Вот куда — в эти темные подвалы, где ютится беднота, люди с добрым сердцем могут принести немало света и радости и осчастливить себя, если только они искренно захотят поделиться со своим обездоленным ближним всем, что у них есть в душе и в кошельке… не милостыню, не подачку бросить, но именно поделиться, как должно, сделать для бедняков все, что в их силах…
IV
О том, как Лизутка заслушалась музыки, и что оттого произошло
В тот год, о котором я теперь веду речь, зима была суровая, — жестокая.

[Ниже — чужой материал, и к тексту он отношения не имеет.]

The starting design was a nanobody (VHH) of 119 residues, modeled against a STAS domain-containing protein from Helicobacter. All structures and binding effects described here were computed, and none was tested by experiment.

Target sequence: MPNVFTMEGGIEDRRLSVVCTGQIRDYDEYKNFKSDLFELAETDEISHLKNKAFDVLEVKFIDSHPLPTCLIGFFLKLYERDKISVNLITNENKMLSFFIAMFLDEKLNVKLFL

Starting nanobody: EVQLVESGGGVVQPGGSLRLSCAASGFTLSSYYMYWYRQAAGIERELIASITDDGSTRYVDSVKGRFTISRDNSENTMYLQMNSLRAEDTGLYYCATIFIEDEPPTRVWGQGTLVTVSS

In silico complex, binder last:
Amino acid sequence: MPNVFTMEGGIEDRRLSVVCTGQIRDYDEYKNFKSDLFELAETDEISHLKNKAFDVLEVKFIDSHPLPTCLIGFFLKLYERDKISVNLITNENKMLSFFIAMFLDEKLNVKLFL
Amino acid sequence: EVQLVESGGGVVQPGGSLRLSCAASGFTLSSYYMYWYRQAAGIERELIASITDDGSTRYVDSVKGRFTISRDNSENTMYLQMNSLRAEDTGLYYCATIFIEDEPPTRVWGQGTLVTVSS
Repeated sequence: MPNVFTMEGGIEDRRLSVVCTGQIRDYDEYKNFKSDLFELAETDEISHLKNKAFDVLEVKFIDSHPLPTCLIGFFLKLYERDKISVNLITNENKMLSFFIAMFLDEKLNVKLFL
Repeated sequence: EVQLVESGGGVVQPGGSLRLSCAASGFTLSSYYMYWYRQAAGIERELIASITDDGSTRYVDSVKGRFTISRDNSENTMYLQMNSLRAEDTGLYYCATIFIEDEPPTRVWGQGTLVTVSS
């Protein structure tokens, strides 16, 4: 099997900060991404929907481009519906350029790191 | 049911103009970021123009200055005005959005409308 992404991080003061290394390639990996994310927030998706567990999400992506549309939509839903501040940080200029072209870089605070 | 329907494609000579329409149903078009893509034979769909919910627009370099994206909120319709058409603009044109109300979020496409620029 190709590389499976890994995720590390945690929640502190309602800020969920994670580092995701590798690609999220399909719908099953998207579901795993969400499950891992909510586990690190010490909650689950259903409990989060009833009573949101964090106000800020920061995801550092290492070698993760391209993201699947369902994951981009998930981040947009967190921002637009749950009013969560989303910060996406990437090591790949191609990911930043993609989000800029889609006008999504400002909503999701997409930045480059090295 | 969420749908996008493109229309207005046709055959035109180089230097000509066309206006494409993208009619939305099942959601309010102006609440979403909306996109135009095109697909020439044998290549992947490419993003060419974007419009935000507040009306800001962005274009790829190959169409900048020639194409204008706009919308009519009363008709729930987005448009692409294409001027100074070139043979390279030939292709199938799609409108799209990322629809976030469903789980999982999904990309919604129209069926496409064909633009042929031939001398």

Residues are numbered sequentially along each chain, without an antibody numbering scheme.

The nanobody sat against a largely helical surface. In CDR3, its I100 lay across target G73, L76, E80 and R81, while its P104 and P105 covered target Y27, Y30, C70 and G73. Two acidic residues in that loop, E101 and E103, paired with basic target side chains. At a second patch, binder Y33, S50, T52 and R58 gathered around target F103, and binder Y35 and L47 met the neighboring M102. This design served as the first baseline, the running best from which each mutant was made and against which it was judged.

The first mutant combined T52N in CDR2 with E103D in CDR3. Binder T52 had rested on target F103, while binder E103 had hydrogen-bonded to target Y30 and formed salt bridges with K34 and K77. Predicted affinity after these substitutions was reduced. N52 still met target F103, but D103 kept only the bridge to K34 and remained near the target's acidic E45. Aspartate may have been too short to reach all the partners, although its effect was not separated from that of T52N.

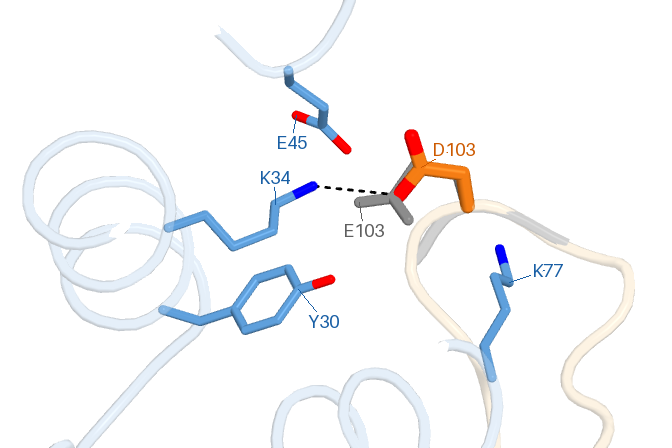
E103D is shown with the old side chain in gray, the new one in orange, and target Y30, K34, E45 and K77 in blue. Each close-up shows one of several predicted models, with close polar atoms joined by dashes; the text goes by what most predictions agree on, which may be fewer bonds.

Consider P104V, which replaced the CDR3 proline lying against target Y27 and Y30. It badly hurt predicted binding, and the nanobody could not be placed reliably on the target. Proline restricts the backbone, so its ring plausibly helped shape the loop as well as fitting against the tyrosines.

В начале декабря выпало много снегу, а с половины декабря закрутили сильные морозы. Бывали такие дни, когда птички не могли перенести стужи, и с деревьев и с крыш, а то, бывало, и налету бедняжки падали мертвыми. Они замерзали… Для бедного люда эта зима осталась очень памятна. По ночам на улицах горели костры, и извозчики грелись у огня.
— Ну, зима нынче — не «сиротская»! — толковали добрые люди. — Зима лютая… много она нынче дров сожжет!
Наши «угловые» старухи возвращались домой иззябшие, и было слышно, как зубы их стучали от холода. Прежде, чем раздеться, они старались отогреться хоть сколько-нибудь, бегали по подвалу взад и вперед, топтались на месте или подходили к горячей плите и протягивали над ней свои закоченевшие руки.
— Ну, и мороз! Ах, чтоб его! — ворчала Максимовна.
— Ой, студено, студено, голубка! — поддакивала Дмитриевна. — Тебе-то на ходу еще ничего… А мне-то каково на углу стоять! Как ветер-то дунет, так лицо-то, ровно иголками, заколет…
Перед святками полегчало, морозы поспали, и хотя стали не так жестоки, но все-таки еще шибко пощипывали прохожим нос и уши.
Однажды утром, уходя на работу, Марья сказала Лизутке, чтобы та сходила в лавку к Ивану Семенычу и взяла у него каравай хлеба.
Когда Марья бывала при деньгах, то всегда покупала по целому хлебу: целого хлеба им хватало надолго; хлеб черствел, а черствый хлеб оказывался спорее мягкого, хотя, конечно,
— Деньги-то я сама занесу Ивану Семенычу, а ты только за хлебом сходи! — наказывала мать Лизе. — Я раньше вечера не приду, а Степка, может быть, есть захочет… У нас ведь ни корочки не осталось…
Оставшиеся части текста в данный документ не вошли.